И все же был такой случай. Современный классик Филип Рот, не дождавшийся Нобелевской премии, которую ему прочили с полвека, в восемьдесят лет ушел на покой. Выяснилось, что он больше не хочет, как привык, проводить по четырнадцать часов за столом. Но не потому, что лень, а потому что без толку. Рот заявил: “У меня больше нет умственной витальности, вербальной энергии и физической выносливости, которая требуется для создания такой сложной и требовательной структуры, как роман”. Вместо этого писатель начал помогать своему биографу, посылая заметки к его будущей книге. Их набралось 1900 страниц.

Нечто подобное произошло с другим неистощимым тружеником пера Томасом Манном.

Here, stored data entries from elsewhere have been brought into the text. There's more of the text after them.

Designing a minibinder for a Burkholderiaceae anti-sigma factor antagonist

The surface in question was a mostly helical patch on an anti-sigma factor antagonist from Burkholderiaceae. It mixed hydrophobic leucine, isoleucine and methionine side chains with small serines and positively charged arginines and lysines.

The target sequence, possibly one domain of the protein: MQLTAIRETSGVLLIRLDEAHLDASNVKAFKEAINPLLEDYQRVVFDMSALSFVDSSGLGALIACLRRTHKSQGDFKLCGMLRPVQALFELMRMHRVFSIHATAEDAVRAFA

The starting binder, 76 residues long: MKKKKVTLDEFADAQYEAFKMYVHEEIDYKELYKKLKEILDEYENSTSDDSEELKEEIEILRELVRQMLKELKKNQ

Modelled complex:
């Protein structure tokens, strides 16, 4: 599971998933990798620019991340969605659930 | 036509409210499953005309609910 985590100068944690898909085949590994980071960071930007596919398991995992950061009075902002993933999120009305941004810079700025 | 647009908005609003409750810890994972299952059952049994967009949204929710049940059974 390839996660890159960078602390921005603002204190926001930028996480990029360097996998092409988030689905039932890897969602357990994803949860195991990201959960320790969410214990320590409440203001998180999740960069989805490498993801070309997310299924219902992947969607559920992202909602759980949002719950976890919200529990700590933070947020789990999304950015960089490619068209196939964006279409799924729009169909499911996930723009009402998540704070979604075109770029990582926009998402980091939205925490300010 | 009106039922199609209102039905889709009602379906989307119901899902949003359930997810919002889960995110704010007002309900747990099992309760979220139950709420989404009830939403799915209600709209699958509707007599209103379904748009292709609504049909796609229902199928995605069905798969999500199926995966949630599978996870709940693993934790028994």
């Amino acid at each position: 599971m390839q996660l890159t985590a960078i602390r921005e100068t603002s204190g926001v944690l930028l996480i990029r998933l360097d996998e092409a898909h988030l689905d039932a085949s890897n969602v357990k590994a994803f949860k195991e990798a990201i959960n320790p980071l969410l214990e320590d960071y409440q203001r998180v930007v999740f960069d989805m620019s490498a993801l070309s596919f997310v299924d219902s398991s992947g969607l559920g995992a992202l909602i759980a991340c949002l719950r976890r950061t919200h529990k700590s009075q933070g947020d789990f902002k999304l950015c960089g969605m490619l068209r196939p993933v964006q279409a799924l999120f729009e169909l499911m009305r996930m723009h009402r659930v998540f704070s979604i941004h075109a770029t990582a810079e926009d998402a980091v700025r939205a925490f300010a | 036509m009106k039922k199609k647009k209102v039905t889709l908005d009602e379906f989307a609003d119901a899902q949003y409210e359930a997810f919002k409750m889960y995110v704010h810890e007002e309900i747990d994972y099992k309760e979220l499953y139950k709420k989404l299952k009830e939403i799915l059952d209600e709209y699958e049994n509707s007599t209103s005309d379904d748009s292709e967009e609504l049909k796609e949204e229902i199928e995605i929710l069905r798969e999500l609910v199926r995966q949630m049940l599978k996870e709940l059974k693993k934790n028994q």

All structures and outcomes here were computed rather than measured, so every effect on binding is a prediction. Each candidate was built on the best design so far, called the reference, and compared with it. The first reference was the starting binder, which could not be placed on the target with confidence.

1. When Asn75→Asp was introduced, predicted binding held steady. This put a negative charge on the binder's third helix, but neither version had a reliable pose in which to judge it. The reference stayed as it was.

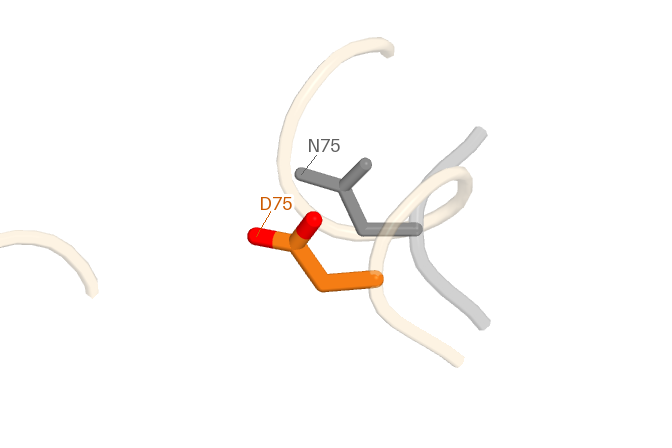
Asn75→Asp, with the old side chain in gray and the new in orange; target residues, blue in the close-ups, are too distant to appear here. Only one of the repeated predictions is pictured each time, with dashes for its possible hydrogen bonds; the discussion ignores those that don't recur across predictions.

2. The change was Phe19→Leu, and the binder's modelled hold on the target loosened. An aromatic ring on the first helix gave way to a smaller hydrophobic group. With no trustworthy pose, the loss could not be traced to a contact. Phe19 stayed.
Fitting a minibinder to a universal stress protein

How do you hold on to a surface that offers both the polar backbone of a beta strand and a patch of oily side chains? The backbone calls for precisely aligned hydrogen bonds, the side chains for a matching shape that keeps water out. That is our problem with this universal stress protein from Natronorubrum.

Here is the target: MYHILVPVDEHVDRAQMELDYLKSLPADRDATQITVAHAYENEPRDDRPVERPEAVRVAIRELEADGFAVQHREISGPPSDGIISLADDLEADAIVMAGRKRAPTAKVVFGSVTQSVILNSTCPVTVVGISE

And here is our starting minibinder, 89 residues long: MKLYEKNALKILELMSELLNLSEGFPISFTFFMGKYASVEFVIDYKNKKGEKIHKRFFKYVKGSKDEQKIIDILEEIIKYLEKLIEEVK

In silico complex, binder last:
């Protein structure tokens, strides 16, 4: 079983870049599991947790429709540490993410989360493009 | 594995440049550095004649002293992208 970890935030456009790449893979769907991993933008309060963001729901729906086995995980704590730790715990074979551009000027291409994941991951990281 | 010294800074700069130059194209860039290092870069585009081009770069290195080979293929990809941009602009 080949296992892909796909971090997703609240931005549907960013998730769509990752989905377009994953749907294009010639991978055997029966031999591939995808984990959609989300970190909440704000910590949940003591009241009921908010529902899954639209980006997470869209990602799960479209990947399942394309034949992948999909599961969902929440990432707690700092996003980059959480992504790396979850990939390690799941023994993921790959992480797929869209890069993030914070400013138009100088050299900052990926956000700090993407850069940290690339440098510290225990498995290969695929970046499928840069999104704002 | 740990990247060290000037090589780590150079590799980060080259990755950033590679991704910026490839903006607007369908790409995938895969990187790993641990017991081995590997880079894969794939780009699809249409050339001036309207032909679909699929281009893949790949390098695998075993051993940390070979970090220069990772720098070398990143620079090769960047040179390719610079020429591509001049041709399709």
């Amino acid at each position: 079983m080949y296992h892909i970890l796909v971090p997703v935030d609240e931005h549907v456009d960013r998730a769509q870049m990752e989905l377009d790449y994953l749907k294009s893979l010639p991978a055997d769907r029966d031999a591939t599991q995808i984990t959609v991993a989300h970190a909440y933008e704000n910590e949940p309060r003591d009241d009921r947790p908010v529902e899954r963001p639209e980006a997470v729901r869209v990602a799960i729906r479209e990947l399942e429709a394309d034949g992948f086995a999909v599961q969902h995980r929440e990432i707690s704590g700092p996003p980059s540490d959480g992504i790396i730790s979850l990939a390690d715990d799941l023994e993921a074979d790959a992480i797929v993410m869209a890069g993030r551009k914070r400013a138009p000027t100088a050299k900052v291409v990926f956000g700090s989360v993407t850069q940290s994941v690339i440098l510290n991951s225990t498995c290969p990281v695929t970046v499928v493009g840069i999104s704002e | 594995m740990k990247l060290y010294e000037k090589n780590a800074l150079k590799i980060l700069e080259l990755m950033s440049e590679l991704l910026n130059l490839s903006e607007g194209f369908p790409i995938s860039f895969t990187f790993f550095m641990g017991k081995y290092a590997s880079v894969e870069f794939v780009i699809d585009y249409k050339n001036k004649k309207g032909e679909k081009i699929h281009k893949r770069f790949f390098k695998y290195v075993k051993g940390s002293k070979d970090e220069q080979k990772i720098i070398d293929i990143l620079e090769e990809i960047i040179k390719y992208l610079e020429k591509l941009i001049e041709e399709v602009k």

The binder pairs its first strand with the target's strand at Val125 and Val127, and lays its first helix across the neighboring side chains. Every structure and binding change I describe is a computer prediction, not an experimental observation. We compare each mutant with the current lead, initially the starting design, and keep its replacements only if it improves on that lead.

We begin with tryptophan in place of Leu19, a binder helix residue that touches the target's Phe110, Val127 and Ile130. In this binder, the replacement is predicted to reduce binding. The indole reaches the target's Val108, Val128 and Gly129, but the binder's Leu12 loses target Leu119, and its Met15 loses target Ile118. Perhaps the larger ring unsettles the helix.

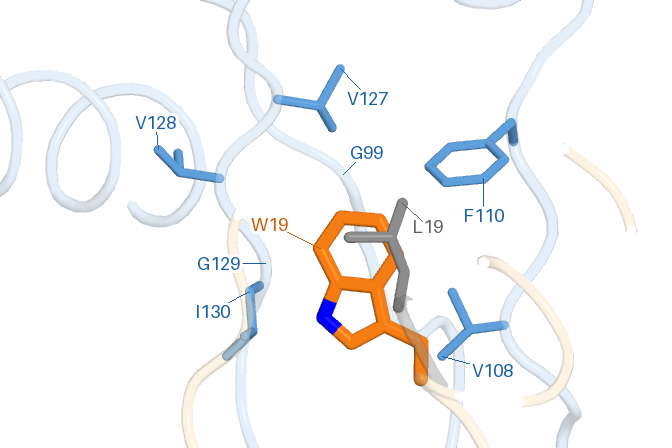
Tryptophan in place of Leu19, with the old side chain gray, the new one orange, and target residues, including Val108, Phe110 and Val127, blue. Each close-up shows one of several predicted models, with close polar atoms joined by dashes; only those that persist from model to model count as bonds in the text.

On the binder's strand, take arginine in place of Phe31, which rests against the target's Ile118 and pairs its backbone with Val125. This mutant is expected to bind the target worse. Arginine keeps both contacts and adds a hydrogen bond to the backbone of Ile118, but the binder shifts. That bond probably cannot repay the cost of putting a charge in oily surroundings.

В собрании его переписки заметна закономерность: чем старше он становился, тем длиннее оказывались его письма.

“В старости, – объяснил Манн, – я почувствовал, как иссякают мои творческие способности, но каж- дое утро я привык садиться за стол и что-нибудь писать. Как только я перестал писать романы, я стал писать письма, потому что что-то писать надо”.

Кому надо – еще вопрос, но письма – достойная альтернатива прозе. Письмо знает только настоящее. Переписка ближе к телу, чем к духу. В ней отражается бо́льшая часть автора, чем в книге, что делает писателя сразу похожим и непохожим на его письма.

В день 200-летия Пушкина в Нью-Йорке со сцены Карнеги-холл читали “Онегина” в переводе. Не узнать Пушкина было нельзя, но скорее это напоминало не его стихи, а переписку – легкую, элегантную, остроумную, необязательную.

Письма делают видимым ход времени и, как любая непридуманная жизнь, не владеют будущим. В старости его остается мало, но и его писателю приходится не беречь, а опасаться. Мудрый Фазиль Искандер говорил: “Опрятность старости – молчание. Оно охраняет написанное прежде”.

3. Мунк

Все его знают и все – именно поэтому – любят. “Крик” – икона ХХ века, за что картина и поплатилась тиражом пошлости. То, что было для художника предельным выражением беспричинного отчаяния, вроде “арзамасского ужаса” Толстого, стало массовым сувениром: пляжным мячом, майкой, зонтиком.